"Vivre l'enfance de l'être, c'est ne plus rien savoir, ne plus rien vouloir. C'est être soi-même le mystère..
Vivre, ce n'est plus alors traverser la vie, c'est être la vie, son courant inattendu, sans intention.
Bien sûr, il y a la vie quotidienne qui s'organise matériellement mais quand le cœur est un désert où plus rien ni personne ne se désire, il n'y a plus d'attente, plus de souci du lendemain. La peur de mourir n'existe plus, car il n'y a plus personne à préserver.
Il peut y avoir comme des réflexes de "survie" mais ils n'ont pas de prise sur le silence qui règne désormais en maître. Voir simplement ces réflexes les font instantanément disparaître dans le silence.
Qu'est-ce qui m'empêche de vivre l'enfance, la fraîcheur de mon être sinon la croyance tenace d'être quelqu'un de bien particulier. Se croire quelqu'un (de bon ou de mauvais), c'est entrer dans l'oubli, c'est instantanément perdre confiance en la vie.
Se croire quelqu'un, c'est se prendre au sérieux, c'est quitter instantanément la joie enfantine de ce que je suis et qui n'a pas de cause.
Ce que je suis n'appartient à personne. Ce que je suis n'a pas d'identité. Ce que je suis est immuable et en même temps insaisissable. Ce que je suis, je ne peux l'atteindre ! C'est ce que je ne suis pas qui me fait penser le contraire.

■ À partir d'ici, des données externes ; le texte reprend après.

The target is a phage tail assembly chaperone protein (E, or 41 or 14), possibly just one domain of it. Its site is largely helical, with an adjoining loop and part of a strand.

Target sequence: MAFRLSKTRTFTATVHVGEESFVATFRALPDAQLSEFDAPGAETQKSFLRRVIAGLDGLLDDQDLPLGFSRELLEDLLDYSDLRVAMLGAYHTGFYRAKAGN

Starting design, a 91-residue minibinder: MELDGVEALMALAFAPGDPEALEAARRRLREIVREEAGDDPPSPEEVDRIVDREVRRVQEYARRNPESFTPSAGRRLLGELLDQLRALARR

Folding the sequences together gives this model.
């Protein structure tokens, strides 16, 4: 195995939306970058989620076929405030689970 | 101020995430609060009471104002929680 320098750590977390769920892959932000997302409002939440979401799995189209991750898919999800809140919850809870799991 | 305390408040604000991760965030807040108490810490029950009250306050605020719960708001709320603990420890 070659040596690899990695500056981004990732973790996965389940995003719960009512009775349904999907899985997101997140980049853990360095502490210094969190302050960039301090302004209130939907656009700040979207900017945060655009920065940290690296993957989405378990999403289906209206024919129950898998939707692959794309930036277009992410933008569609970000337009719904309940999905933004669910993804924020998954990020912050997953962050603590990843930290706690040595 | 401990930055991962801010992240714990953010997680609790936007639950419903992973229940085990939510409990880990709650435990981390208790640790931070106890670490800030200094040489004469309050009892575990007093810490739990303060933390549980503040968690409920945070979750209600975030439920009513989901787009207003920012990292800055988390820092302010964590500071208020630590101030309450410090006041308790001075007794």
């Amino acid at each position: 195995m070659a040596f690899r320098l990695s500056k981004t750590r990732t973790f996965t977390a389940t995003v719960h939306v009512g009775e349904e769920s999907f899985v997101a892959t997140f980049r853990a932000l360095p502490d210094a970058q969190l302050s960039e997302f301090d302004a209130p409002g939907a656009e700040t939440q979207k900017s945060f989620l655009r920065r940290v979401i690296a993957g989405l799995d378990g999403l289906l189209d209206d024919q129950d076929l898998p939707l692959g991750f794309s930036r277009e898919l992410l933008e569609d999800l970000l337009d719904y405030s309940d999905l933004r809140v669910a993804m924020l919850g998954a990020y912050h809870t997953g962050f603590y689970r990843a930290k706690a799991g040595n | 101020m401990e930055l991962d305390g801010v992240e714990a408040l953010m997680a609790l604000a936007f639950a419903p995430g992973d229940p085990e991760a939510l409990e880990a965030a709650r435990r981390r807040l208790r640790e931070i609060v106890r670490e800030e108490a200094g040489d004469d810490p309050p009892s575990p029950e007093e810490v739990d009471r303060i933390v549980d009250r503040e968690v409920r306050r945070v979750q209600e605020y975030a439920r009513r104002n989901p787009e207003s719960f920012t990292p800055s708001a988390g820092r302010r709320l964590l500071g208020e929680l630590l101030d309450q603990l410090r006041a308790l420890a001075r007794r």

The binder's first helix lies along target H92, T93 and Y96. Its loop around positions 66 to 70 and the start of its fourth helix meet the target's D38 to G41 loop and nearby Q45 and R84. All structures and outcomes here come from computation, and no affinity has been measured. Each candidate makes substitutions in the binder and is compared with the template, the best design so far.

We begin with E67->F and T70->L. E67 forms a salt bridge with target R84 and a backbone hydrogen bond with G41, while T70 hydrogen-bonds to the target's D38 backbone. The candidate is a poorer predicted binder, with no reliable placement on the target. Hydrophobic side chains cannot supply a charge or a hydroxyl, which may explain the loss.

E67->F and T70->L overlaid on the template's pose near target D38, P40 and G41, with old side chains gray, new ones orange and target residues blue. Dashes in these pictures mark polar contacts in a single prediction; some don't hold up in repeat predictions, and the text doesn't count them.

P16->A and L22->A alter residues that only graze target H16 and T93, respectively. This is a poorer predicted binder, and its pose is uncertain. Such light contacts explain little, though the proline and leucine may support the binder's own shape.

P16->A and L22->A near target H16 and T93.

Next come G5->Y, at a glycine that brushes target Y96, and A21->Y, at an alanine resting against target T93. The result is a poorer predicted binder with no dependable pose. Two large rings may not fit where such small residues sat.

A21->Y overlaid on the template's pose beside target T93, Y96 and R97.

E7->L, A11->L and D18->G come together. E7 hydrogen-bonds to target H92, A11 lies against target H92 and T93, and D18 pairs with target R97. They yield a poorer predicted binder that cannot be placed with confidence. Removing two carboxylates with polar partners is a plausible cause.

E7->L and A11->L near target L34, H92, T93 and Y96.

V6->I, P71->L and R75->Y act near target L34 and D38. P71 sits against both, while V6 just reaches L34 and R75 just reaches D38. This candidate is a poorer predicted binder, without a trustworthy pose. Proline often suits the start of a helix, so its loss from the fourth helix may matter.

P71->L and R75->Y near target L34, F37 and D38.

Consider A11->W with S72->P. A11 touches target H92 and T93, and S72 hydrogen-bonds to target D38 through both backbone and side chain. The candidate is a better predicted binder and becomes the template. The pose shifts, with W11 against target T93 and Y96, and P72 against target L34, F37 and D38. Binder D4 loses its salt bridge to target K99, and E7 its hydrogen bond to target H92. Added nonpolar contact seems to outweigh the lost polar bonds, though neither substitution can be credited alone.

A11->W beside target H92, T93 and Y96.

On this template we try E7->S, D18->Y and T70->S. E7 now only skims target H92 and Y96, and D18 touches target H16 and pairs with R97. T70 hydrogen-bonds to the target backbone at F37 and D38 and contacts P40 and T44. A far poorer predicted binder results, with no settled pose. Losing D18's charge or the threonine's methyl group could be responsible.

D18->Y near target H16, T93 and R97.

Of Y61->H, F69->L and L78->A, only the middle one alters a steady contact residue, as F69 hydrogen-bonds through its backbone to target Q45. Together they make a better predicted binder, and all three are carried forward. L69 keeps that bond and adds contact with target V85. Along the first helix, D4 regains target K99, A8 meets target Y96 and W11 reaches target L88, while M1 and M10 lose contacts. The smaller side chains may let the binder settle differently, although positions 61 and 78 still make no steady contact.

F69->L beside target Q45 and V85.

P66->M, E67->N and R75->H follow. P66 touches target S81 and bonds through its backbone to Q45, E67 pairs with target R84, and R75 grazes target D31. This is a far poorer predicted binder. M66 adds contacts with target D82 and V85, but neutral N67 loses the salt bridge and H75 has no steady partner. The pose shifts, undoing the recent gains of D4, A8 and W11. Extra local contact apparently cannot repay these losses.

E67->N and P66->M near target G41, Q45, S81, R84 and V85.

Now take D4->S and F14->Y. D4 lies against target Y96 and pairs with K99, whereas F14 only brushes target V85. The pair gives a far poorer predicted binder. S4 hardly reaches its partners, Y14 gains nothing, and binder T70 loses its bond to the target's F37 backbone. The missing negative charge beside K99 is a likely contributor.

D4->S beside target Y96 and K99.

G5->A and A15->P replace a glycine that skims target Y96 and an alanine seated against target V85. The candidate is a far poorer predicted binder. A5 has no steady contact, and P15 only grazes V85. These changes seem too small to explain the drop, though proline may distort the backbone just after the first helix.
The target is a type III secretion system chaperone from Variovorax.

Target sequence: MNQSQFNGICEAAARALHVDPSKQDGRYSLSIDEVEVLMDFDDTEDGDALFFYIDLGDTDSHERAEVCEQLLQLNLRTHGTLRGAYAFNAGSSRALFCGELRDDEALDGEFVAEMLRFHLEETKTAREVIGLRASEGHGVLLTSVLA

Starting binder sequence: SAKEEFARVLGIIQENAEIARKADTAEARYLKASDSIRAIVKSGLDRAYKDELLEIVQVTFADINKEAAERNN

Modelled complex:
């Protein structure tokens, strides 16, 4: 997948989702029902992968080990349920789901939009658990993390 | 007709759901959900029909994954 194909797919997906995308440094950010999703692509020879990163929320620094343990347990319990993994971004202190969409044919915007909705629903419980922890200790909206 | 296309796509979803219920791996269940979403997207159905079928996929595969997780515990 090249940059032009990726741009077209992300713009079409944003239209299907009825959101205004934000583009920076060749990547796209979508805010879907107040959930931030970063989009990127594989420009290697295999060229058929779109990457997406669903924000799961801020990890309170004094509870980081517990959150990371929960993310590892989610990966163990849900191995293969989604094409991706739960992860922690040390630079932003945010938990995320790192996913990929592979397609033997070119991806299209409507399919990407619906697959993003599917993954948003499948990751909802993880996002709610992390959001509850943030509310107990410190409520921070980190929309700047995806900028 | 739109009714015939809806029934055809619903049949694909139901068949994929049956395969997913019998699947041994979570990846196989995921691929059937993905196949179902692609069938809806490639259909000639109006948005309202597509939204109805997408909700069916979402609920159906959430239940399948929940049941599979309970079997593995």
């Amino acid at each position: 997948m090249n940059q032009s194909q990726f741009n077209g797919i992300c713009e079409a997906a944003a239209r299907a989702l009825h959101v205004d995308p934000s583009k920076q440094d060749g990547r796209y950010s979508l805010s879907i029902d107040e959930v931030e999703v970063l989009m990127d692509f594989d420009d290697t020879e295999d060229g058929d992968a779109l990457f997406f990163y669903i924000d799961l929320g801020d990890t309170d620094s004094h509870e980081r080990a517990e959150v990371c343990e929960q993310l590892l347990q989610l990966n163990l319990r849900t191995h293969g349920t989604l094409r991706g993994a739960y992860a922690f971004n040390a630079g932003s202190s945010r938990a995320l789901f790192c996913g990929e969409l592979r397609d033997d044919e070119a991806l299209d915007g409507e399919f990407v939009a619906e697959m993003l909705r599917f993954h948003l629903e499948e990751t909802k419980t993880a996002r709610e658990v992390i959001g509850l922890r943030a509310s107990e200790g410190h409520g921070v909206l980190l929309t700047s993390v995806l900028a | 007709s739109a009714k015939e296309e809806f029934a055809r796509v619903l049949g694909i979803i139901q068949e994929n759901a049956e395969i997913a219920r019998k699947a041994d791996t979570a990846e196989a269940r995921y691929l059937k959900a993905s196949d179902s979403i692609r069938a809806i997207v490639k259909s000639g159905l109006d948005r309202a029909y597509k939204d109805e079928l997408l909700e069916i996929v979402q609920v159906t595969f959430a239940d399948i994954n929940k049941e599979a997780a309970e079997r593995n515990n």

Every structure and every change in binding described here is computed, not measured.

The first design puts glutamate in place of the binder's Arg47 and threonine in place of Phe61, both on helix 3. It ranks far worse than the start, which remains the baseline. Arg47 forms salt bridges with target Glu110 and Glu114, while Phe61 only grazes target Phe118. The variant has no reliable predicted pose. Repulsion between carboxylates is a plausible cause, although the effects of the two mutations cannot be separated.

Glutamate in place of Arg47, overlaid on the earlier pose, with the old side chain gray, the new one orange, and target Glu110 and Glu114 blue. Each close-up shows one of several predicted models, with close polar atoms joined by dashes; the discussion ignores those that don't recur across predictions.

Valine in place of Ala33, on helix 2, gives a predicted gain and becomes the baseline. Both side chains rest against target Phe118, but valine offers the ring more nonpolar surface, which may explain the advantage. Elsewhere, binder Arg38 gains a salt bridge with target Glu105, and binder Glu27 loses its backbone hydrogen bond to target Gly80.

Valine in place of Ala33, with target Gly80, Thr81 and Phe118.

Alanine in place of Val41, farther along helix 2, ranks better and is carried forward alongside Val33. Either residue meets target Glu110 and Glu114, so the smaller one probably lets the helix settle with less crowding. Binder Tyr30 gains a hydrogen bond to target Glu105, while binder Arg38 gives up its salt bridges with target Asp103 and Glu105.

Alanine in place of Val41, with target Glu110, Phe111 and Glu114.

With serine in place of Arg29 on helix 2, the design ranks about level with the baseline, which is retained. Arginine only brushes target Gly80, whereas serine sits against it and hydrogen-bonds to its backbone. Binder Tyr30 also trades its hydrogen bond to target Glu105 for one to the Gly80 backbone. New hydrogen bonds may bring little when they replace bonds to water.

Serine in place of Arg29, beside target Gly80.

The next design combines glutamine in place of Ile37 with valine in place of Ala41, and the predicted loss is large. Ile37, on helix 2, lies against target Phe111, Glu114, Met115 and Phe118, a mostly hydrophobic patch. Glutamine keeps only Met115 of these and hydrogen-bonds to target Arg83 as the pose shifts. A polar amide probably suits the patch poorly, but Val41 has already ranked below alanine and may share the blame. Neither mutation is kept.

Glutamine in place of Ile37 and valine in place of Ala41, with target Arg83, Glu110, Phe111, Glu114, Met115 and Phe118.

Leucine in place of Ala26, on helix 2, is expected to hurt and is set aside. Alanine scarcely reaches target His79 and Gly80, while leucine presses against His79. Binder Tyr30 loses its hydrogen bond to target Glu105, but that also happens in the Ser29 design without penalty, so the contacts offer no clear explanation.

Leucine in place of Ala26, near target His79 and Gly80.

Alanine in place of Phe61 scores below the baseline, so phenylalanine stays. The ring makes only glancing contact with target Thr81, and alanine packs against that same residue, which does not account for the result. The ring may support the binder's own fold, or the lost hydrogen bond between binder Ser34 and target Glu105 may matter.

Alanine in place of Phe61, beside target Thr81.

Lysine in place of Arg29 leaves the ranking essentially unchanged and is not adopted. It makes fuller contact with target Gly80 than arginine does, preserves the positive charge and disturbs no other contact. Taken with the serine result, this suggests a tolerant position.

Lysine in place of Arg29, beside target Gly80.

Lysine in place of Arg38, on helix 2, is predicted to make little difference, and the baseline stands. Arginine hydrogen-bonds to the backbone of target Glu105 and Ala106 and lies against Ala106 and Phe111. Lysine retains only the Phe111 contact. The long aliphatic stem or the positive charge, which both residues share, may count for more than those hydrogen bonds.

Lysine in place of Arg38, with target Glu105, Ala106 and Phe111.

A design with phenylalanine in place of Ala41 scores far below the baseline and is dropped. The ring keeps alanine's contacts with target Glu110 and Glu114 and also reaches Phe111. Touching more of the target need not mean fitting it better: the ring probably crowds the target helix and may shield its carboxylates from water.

"Qu'est-ce que je peux bien croire sur moi qui me rive encore à l'identité ?"
Si je "me" pense, je m'oublie. Ne plus "me" penser, c'est vivre à chaque instant dans la nouveauté, dans l'émerveillement sans cause de ce que je suis. Et en même temps, suprême paradoxe ! Impossible de me trouver quelque part ! Je n'ai pas d'identité.
Quitter ce que je suis est impossible. Quitter ce que je ne suis pas est possible dès maintenant ! Il suffit de regarder, de voir que mon être est rien et que ce rien est de l'amour sans cause.
Voir qu'à partir du moment où je me pense quelque chose ou quelqu'un, je sors instantanément de l'enfance de mon être véritable et deviens quelqu'un de très important qui prend la place du silence.
Je n'ai aucune importance puisque je ne suis rien ! Et au cœur de ce rien bat un cœur étonnamment vivant qui n'appartient plus à personne mais à la vie même. Tout simplement."